:: TASK STATEMENT ::
Set down exactly the entries below, beginning at their first line and ending at the line with "Designer: A patch".

RECORDS SHOWN Block Start

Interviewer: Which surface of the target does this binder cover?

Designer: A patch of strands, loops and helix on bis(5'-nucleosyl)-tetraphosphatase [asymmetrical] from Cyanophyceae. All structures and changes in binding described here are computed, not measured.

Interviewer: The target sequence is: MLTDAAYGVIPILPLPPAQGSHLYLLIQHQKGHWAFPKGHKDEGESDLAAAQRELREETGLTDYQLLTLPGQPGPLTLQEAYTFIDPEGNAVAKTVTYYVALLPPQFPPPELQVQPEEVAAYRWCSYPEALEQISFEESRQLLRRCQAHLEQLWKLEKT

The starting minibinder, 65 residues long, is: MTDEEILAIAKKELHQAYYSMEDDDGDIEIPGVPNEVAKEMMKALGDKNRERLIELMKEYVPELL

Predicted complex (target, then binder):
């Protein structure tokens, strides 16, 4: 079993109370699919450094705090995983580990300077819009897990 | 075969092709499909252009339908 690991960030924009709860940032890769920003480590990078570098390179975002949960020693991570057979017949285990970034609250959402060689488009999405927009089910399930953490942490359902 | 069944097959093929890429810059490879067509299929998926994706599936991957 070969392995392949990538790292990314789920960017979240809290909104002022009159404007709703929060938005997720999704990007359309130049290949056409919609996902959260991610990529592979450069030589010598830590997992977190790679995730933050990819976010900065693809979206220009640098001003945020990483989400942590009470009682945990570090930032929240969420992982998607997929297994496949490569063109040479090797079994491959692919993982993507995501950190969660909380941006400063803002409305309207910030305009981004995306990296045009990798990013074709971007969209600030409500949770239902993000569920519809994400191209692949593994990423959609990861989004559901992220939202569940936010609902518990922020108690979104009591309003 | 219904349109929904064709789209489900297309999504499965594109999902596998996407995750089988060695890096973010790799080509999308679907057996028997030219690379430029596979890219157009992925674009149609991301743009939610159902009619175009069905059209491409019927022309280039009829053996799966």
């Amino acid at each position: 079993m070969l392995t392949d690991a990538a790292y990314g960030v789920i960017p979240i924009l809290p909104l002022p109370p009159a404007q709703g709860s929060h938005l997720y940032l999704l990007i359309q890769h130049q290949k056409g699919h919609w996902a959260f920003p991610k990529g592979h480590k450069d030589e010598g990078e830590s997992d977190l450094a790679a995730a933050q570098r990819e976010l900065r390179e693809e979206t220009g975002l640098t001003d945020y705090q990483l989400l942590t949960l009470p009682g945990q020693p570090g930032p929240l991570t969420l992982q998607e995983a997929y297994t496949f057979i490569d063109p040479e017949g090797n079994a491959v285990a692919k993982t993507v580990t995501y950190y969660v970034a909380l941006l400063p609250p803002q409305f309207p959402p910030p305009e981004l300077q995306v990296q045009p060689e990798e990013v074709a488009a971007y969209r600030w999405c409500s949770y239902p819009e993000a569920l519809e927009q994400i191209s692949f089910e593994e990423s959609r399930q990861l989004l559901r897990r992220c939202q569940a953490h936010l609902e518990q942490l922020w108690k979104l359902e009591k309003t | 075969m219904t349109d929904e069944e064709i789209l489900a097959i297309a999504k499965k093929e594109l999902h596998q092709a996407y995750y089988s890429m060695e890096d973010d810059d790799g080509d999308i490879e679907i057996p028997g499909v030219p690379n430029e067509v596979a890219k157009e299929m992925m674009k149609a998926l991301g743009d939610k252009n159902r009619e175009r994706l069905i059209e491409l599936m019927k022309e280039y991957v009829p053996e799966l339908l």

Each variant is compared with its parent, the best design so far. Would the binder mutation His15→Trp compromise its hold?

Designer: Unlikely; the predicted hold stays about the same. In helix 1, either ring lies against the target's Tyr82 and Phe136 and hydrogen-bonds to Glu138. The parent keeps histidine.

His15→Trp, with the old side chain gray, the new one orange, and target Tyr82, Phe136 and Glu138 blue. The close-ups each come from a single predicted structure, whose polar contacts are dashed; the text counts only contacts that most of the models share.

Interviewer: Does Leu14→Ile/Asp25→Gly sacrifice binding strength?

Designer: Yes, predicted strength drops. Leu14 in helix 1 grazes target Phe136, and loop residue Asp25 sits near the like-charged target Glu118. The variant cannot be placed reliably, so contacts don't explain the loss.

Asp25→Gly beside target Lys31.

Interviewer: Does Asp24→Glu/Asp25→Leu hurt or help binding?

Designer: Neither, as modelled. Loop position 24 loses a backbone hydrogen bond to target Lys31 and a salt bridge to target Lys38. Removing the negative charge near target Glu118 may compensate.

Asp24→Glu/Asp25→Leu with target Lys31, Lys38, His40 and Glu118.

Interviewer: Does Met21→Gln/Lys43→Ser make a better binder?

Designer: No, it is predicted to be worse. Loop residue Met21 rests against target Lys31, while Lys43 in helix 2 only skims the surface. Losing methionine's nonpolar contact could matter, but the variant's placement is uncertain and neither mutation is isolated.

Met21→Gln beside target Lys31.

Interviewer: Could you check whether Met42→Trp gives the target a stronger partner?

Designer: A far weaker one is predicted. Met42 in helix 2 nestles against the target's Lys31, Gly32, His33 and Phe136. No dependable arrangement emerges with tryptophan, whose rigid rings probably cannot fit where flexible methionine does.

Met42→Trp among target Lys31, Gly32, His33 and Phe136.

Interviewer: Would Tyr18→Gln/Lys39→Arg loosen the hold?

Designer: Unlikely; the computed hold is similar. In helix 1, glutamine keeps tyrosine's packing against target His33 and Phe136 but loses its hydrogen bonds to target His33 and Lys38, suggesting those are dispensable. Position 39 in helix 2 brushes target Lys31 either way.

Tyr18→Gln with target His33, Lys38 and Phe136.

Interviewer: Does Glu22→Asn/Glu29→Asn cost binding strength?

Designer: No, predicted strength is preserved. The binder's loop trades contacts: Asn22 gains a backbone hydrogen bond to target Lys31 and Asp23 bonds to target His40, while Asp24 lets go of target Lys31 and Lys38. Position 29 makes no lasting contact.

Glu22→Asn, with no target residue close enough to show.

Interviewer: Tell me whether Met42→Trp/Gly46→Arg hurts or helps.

RECORDS SHOWN Block End

:: SOLUTION TO THIS EXERCISE ::
Interviewer: Which surface of the target does this binder cover?

Designer: A patch of strands, loops and helix on bis(5'-nucleosyl)-tetraphosphatase [asymmetrical] from Cyanophyceae. All structures and changes in binding described here are computed, not measured.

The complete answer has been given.